TEFNUT
Tefnut (Tefenet, Tefnet) eski Mısır’da nem ve ıslaklık tanrıçasıdır. Güneş ve ay ile ilişkili bir tanrıçadır. Tefnut’un solunda Ay, sağında Güneş olduğu bilinir ve ıslaklık ve kuruluğu temsil etmektedir. İsminin anlamı “O Nemdir”. Kelimenin köküne inildiğinde “nemli” veya “tükürmek” anlamına gelir.

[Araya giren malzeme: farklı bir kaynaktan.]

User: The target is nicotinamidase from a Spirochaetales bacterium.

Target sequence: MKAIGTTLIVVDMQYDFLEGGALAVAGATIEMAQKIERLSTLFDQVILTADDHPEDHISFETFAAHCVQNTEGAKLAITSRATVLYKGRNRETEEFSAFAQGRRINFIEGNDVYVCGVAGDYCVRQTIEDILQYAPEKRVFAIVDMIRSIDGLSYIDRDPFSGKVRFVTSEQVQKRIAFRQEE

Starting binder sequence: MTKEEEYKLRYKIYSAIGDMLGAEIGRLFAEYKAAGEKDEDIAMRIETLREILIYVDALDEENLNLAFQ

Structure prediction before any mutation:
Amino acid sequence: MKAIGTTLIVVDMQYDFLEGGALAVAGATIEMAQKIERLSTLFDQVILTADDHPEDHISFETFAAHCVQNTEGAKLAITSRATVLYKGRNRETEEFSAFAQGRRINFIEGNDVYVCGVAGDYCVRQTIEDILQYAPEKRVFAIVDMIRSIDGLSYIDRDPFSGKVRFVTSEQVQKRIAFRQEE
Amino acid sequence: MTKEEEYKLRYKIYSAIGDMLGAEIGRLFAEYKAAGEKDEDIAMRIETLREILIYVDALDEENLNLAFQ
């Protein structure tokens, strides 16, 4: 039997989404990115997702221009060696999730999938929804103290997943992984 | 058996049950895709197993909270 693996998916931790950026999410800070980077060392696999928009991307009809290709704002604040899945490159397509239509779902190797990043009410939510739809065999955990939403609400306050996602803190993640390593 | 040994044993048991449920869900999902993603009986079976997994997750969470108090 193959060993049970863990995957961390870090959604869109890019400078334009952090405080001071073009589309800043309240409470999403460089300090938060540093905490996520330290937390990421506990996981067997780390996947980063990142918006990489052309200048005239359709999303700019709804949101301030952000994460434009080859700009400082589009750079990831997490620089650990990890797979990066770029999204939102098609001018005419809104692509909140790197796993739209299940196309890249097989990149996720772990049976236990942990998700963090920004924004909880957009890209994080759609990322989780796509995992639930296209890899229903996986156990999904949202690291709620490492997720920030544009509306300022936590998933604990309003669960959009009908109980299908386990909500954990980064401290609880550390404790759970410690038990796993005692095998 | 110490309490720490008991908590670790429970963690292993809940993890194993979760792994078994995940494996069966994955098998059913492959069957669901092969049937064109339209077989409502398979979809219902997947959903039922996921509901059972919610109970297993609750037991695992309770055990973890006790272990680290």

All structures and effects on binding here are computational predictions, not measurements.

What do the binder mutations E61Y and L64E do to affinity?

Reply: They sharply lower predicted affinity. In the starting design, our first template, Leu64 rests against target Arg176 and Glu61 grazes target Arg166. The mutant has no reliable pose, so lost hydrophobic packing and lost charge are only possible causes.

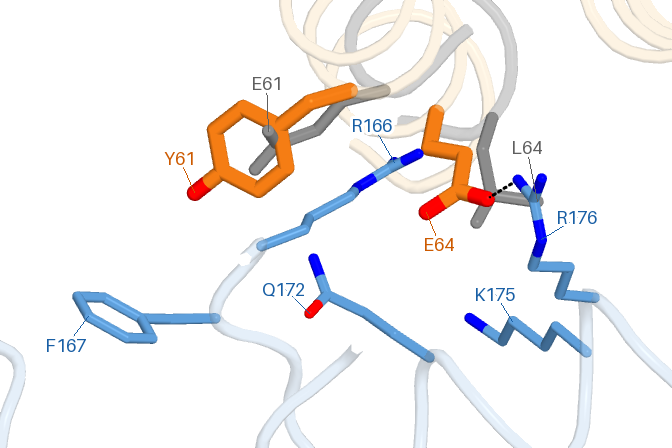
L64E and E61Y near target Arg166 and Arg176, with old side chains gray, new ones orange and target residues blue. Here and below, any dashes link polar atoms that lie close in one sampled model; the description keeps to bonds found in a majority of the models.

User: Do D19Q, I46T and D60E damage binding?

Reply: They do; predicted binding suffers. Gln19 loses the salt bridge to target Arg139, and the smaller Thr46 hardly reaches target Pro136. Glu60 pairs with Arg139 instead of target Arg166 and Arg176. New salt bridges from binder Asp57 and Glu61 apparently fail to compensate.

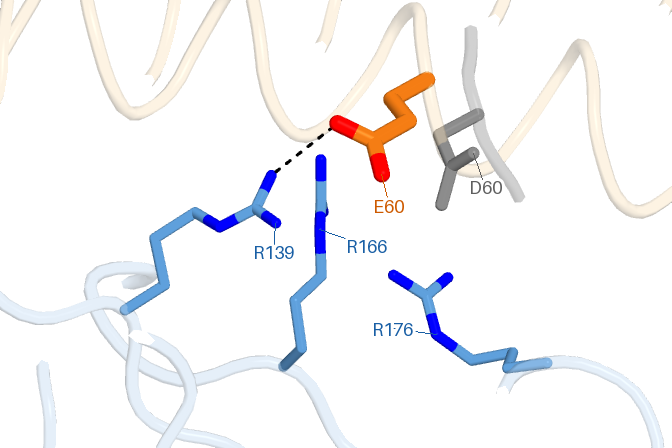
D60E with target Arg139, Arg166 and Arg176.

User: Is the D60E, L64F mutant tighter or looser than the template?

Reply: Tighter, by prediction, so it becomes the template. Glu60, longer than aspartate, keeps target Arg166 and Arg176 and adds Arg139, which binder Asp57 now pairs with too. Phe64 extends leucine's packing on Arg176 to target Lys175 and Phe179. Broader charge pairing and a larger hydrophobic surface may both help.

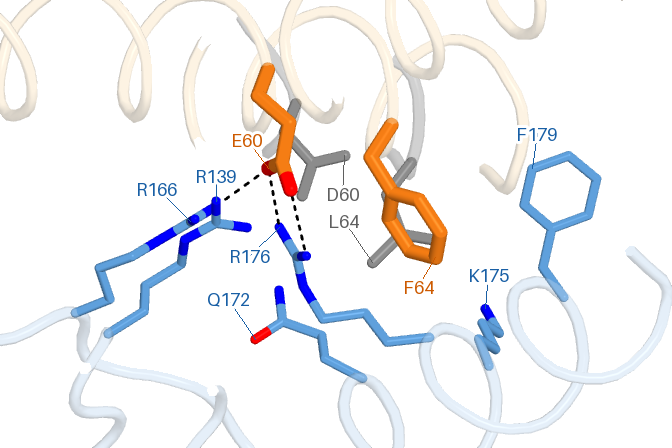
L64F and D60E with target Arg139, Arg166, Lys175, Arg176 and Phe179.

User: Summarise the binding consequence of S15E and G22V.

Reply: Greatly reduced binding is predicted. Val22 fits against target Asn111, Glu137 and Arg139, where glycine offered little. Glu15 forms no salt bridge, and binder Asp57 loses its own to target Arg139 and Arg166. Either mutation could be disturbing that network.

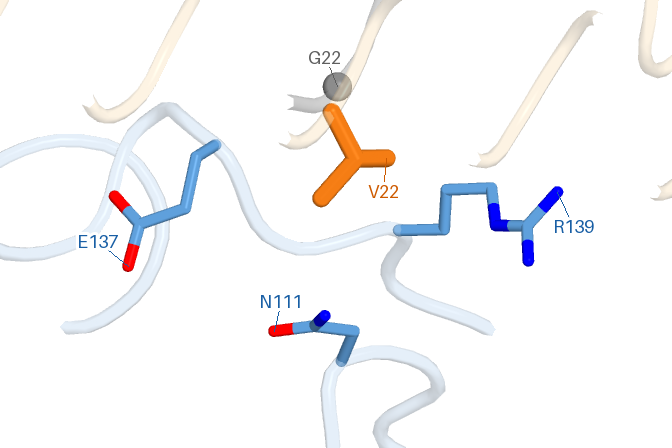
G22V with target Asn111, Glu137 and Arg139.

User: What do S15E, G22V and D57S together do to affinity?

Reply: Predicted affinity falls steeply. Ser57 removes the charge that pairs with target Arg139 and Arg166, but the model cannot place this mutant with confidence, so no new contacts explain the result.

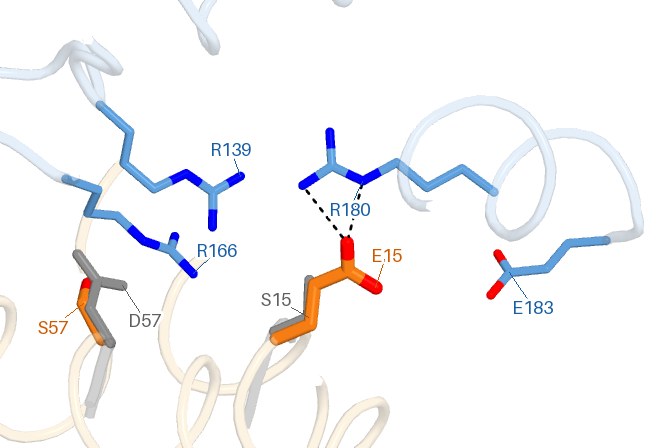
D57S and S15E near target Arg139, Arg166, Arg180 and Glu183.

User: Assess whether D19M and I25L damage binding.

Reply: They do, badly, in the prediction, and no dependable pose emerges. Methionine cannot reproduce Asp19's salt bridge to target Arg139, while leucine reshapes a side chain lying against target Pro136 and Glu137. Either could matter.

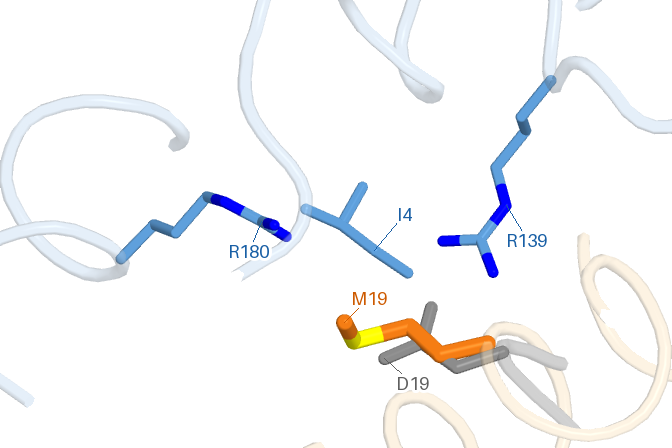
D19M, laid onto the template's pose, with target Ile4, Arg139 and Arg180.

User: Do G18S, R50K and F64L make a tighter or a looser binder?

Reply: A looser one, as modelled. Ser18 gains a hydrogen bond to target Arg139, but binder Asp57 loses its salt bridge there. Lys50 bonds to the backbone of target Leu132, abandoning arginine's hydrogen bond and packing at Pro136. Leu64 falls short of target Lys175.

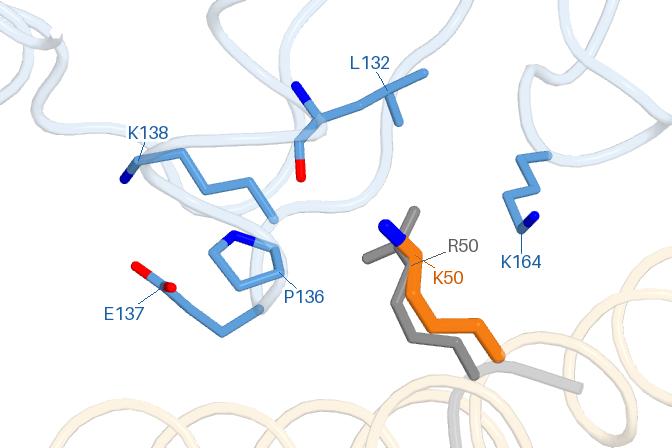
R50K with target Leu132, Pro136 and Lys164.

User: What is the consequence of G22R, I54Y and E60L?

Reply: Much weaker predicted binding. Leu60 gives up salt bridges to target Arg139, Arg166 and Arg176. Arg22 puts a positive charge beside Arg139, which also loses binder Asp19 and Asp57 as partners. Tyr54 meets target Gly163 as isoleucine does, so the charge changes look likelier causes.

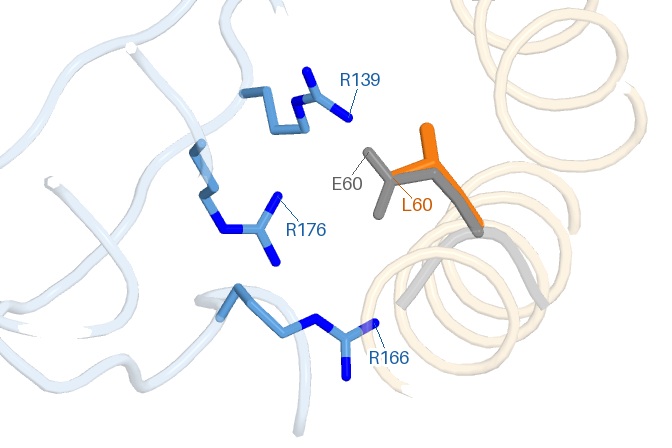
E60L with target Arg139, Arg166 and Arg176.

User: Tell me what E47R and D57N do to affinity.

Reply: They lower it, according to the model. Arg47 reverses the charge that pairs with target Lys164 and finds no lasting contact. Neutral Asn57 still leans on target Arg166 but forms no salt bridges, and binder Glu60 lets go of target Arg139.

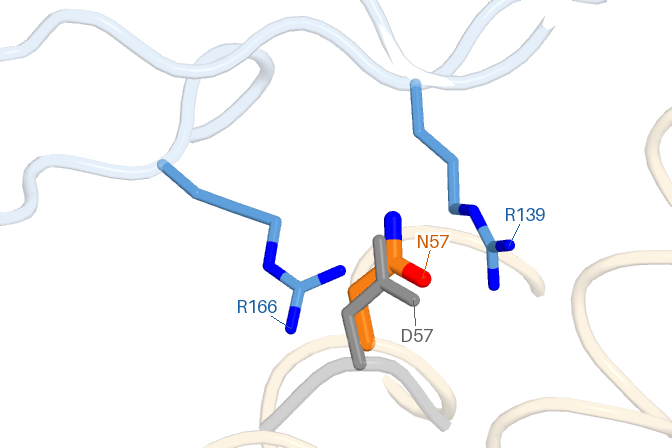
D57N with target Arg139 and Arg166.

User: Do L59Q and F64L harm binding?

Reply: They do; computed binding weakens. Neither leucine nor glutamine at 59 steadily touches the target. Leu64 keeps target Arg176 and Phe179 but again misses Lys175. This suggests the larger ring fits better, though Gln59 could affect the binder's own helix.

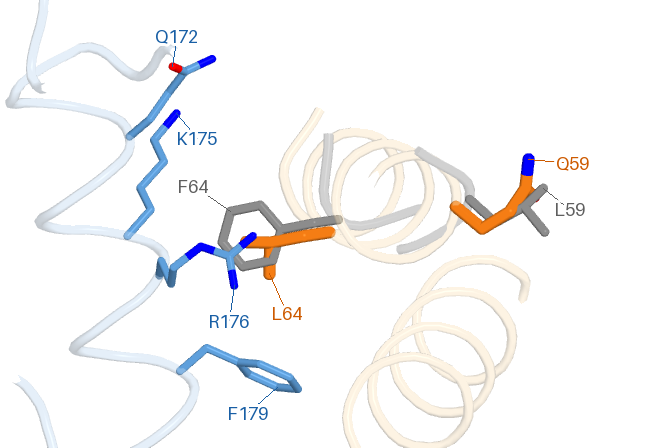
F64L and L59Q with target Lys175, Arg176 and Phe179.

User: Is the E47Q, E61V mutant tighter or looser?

Tefnut genellikle dişi bir aslan veya aslan başlı bir kadın olarak tanımlanmıştır. Nadiren de sadece kadın şeklinde tasvir edilmiştir. Her zaman güneş diski ve Uraeus giyer, güç sembolü olan asa ve ankh taşırdı. Bazen de kobra şekli alırdı. Ra’nın Gözü olarak kabul edilmiş; çiğ, yağmur ve sis de ona bağlanmıştır. Ra’nın Gözü ile güneş güneşin bir yönünü almış ve güneş tanrısını korumuştur. “Alev Hanımı” ve “Tanrıların Başındaki Uraeus” ünvanları almıştır. Diğer tanrıçalarla bu rolü paylaşmıştır. Sekhmet, Hathor, Mut, Bast, İsis, Wadjet ve Nekhbet gibi.
Aile ilişkileri biraz karışıktır. Başlangıçta Tefen olarak bilinen bir tanrıyla ilişkilendirilmiştir. Unas’taki mezarda bulunan Piramit Yazıtları’nda Tefnut ve Tefen, Ma’at’ın kalp ağırlığının içine dahil edilmiştir. Yazıtlara göre; Tefen ve Tefnut, Unas’ta tartılır ve Ma’at bunu dinler. Shu şahitliğinde de doğar. Ancak Tefen karanlıkta kaybolmuş gibi görünür. Tefnut’un rolü zaman ilerledikçe değişmiştir. Fakat Ma’at ile bağlantısını korumuştur. Heliopolis ve Teb’de, yaratıcı tanrı’nın (Amun, Ra, Atum) kızı, Shu’nun kız kardeşi, Geb ve Nut’un annesi olarak tanımlanmıştır. Memfis’te “Ptah’ın Dili” olarak isimlendirilmiştir. Yaşam için ona yardımcı olduğu savunulur. Dendera şehrinin bir bölümü ise “Tefnut’un Evi” olarak bilinir. Leontopolis’te aslan formunda ona ibadet edilirdi.
Efsaneye göre Shu ve Tefnut, Nun sularının içine doğru (kaosa) giderler. Babaları Ra, onları kaybeder ve onları bulmak için gözünü gönderir. Onlar döndükleri zaman Ra o kadar mutluydu ki sevinçten ağladı ve onun gözyaşlarından ilk insan formu oluşmaya başladı.
Diğer bir efsaneye göre Tefnut babası Ra ile dışarı çıktı ve firavun gibi yeryüzünde yaşadı. Nem ve suyun tamamını Nubya için alarak Mısır’ı terk etti. Verimli araziler oluştu ve insanlar buralarda yaşamaya başladılar. Bu arada aslan formunda Nubya üzerinde azgınlaştı. Ra, Thot ve Shu’yu onu geri getirmesi için gönderdi. Döndüğü zaman Mısır’daki bütün kasabaları ziyaret etti ve gittiği yerlerde büyük sevinç ve kutlamalar yapıldı. Bu hikaye başlangıçta Anhur ve karısı Menhet’e atfedilmiştir. Hikayenin başka versiyonunda da Hathor, Ra’nın Gözü formundadır ve Nubya’yı terketmiş, insanlığı yok etmek için kan renginde bira ile onu kandırmıştır.
Ankhenaten hanedanlığı sırasında çoğu tanrılar reddedildiği zaman Tefnut ve Shu kalmıştır. Ankhenaten ve Nefertiti sıklıkla ikiz aslan tanrı gibi tasvir edilmiştir. Bu durum da tek tanrılı din olmadığını göstermektedir.